Transgenic fly strains, with A10 (A10–1, A10–3 and A10–4) reporter constructs have been described previously (Roos et al., 1998). Flies carrying a recombination of A10 to the X‐chromosome, the b pr imd stock and the A10; imd stock were generously provided by Bruno Lemaitre. Flies were reared on standard cornmeal agar medium in vials and flasks in humid culture rooms at 25 or 18°C.
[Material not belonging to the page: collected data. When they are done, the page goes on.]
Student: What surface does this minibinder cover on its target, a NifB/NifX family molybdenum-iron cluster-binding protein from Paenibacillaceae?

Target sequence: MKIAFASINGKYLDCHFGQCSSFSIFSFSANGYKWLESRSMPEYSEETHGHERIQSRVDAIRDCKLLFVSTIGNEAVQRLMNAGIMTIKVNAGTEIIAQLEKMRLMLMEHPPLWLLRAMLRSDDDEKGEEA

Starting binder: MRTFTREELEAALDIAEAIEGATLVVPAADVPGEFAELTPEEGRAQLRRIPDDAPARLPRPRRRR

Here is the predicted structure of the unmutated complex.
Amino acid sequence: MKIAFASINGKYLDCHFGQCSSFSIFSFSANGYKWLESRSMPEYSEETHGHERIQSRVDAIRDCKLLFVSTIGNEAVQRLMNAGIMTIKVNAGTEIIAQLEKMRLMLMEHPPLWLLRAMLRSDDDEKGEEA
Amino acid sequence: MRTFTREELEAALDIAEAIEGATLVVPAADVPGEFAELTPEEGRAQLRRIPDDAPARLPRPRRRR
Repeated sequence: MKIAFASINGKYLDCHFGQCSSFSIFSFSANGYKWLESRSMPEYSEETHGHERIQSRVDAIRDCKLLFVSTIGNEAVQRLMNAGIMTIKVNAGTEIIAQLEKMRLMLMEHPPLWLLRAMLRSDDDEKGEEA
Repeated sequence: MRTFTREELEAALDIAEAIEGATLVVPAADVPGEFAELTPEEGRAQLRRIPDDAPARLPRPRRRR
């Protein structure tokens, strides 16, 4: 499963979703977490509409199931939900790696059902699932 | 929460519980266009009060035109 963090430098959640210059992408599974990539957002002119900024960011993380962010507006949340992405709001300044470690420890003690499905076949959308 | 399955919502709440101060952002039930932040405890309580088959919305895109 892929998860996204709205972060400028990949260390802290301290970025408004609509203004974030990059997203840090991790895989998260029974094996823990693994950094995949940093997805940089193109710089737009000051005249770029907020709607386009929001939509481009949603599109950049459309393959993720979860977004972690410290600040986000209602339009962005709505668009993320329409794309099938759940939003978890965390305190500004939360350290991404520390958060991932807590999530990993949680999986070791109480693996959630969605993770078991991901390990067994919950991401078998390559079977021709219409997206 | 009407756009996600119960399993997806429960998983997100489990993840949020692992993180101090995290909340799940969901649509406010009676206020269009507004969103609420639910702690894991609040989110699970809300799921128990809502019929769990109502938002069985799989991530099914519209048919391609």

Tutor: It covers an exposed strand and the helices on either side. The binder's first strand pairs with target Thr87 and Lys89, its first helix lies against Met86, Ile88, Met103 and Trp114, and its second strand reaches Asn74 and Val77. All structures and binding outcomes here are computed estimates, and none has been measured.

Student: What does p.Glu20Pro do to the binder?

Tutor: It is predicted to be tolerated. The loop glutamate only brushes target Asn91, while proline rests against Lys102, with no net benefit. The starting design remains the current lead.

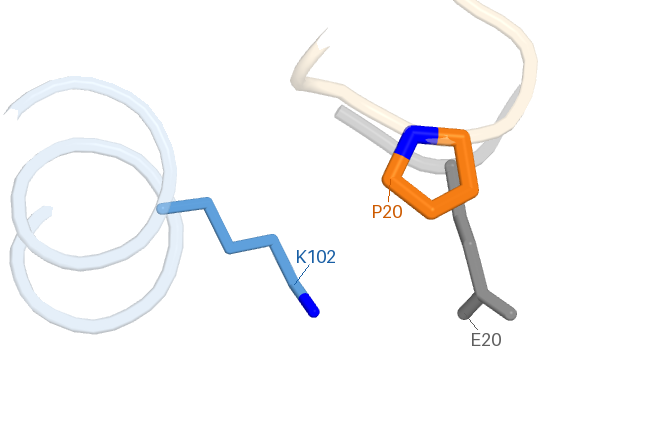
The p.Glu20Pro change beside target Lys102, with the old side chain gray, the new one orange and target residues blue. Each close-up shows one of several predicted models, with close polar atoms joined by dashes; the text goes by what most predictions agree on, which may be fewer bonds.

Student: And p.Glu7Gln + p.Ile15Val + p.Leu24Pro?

Injections and staining of embryos.
Embryos were collected on apple juice agar plates for 3 h at 25°C and aged to the desired stage at 18°C. Dechorionated embryos were mounted on a coverslip with double‐stick tape and covered with 10 S voltalef oil (Elf Autochem). Injections were with LPS (10 μg/ml) or with a 1:10 dilution of log phase E. cloacae, β12 or with sterile PBS. After LPS injection the embryos were kept at 25°C for 3–4 h, fixed in glutaraldehyde‐saturated heptane, devitellinized by hand, and stained using 5‐bromo‐4‐chloro‐3‐indoyl‐β‐d‐galactopyranoside (X‐gal) for 15–18 h or as indicated.
Injection and wounding of larvae.
Larvae were injected with LPS (10 μg/ml) on the dorsal side using fine glass capillaries. Injected larvae were kept on humid filter paper at 25°C for 3–4 h before fixation and staining. Abrasion of larvae was done by holding a larva with forceps and scratching the cuticle against sandpaper or a ragged, sharp preparation needle. Larvae with such wounds in the epidermis were inoculated with E. cloacae, 1:10 dilution of an overnight culture in Ringer solution. The abraded larvae were incubated for 18 or 24 h at 18°C, fixed in 1% glutaraldehyde in PBS pH 7.3 for 20 min and stained as described (Roos et al., 1998).
We thank Bruno Lemaitre for fly strains. This work was supported by grants to Y.E. from the Swedish Cancer Society and the Swedish Natural Science Research Council.